Work required:
Reprint the whole of the data exactly.

Dataset entries:
# # #

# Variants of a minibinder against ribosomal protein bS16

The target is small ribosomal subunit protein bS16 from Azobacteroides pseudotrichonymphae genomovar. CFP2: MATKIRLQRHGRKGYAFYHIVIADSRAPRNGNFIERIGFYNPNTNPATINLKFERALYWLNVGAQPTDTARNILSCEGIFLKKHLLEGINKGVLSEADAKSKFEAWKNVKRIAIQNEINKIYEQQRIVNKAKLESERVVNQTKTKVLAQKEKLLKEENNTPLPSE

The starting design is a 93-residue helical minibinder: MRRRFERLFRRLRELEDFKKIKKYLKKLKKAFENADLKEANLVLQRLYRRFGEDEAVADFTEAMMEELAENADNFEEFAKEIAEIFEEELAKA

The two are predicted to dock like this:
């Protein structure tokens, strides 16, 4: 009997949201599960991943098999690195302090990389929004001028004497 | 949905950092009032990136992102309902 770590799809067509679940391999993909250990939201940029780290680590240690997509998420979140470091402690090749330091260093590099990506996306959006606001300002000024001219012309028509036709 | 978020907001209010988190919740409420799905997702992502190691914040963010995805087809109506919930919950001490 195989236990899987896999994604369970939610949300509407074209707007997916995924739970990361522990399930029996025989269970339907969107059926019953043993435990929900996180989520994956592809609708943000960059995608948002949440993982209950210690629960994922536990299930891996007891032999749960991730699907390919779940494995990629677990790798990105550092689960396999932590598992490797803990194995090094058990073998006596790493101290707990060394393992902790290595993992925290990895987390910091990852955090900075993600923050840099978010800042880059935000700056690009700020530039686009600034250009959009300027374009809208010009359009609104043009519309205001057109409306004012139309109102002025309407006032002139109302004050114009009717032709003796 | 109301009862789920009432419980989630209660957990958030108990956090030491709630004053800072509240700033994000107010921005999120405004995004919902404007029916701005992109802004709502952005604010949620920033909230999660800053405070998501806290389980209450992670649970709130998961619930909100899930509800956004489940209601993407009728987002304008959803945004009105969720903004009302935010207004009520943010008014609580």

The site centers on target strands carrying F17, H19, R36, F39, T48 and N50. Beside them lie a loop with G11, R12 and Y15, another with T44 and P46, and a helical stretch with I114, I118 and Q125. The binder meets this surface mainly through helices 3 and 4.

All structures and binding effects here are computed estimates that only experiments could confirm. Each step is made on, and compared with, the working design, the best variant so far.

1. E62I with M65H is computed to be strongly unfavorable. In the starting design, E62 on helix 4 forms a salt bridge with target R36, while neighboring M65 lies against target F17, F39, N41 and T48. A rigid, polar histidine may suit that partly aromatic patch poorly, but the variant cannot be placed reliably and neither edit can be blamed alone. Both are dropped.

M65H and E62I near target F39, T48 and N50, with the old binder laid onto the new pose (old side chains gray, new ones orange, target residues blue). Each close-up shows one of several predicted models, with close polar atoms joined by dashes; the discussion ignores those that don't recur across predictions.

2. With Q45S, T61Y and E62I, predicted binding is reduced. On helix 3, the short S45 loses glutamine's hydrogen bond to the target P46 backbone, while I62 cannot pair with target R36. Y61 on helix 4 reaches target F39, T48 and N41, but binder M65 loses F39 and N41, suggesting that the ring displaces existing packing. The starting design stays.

# # #

Answer box:
# Variants of a minibinder against ribosomal protein bS16

The target is small ribosomal subunit protein bS16 from Azobacteroides pseudotrichonymphae genomovar. CFP2: MATKIRLQRHGRKGYAFYHIVIADSRAPRNGNFIERIGFYNPNTNPATINLKFERALYWLNVGAQPTDTARNILSCEGIFLKKHLLEGINKGVLSEADAKSKFEAWKNVKRIAIQNEINKIYEQQRIVNKAKLESERVVNQTKTKVLAQKEKLLKEENNTPLPSE

The starting design is a 93-residue helical minibinder: MRRRFERLFRRLRELEDFKKIKKYLKKLKKAFENADLKEANLVLQRLYRRFGEDEAVADFTEAMMEELAENADNFEEFAKEIAEIFEEELAKA

The two are predicted to dock like this:
């Protein structure tokens, strides 16, 4: 009997949201599960991943098999690195302090990389929004001028004497 | 949905950092009032990136992102309902 770590799809067509679940391999993909250990939201940029780290680590240690997509998420979140470091402690090749330091260093590099990506996306959006606001300002000024001219012309028509036709 | 978020907001209010988190919740409420799905997702992502190691914040963010995805087809109506919930919950001490 195989236990899987896999994604369970939610949300509407074209707007997916995924739970990361522990399930029996025989269970339907969107059926019953043993435990929900996180989520994956592809609708943000960059995608948002949440993982209950210690629960994922536990299930891996007891032999749960991730699907390919779940494995990629677990790798990105550092689960396999932590598992490797803990194995090094058990073998006596790493101290707990060394393992902790290595993992925290990895987390910091990852955090900075993600923050840099978010800042880059935000700056690009700020530039686009600034250009959009300027374009809208010009359009609104043009519309205001057109409306004012139309109102002025309407006032002139109302004050114009009717032709003796 | 109301009862789920009432419980989630209660957990958030108990956090030491709630004053800072509240700033994000107010921005999120405004995004919902404007029916701005992109802004709502952005604010949620920033909230999660800053405070998501806290389980209450992670649970709130998961619930909100899930509800956004489940209601993407009728987002304008959803945004009105969720903004009302935010207004009520943010008014609580």

The site centers on target strands carrying F17, H19, R36, F39, T48 and N50. Beside them lie a loop with G11, R12 and Y15, another with T44 and P46, and a helical stretch with I114, I118 and Q125. The binder meets this surface mainly through helices 3 and 4.

All structures and binding effects here are computed estimates that only experiments could confirm. Each step is made on, and compared with, the working design, the best variant so far.

1. E62I with M65H is computed to be strongly unfavorable. In the starting design, E62 on helix 4 forms a salt bridge with target R36, while neighboring M65 lies against target F17, F39, N41 and T48. A rigid, polar histidine may suit that partly aromatic patch poorly, but the variant cannot be placed reliably and neither edit can be blamed alone. Both are dropped.

M65H and E62I near target F39, T48 and N50, with the old binder laid onto the new pose (old side chains gray, new ones orange, target residues blue). Each close-up shows one of several predicted models, with close polar atoms joined by dashes; the discussion ignores those that don't recur across predictions.

2. With Q45S, T61Y and E62I, predicted binding is reduced. On helix 3, the short S45 loses glutamine's hydrogen bond to the target P46 backbone, while I62 cannot pair with target R36. Y61 on helix 4 reaches target F39, T48 and N41, but binder M65 loses F39 and N41, suggesting that the ring displaces existing packing. The starting design stays.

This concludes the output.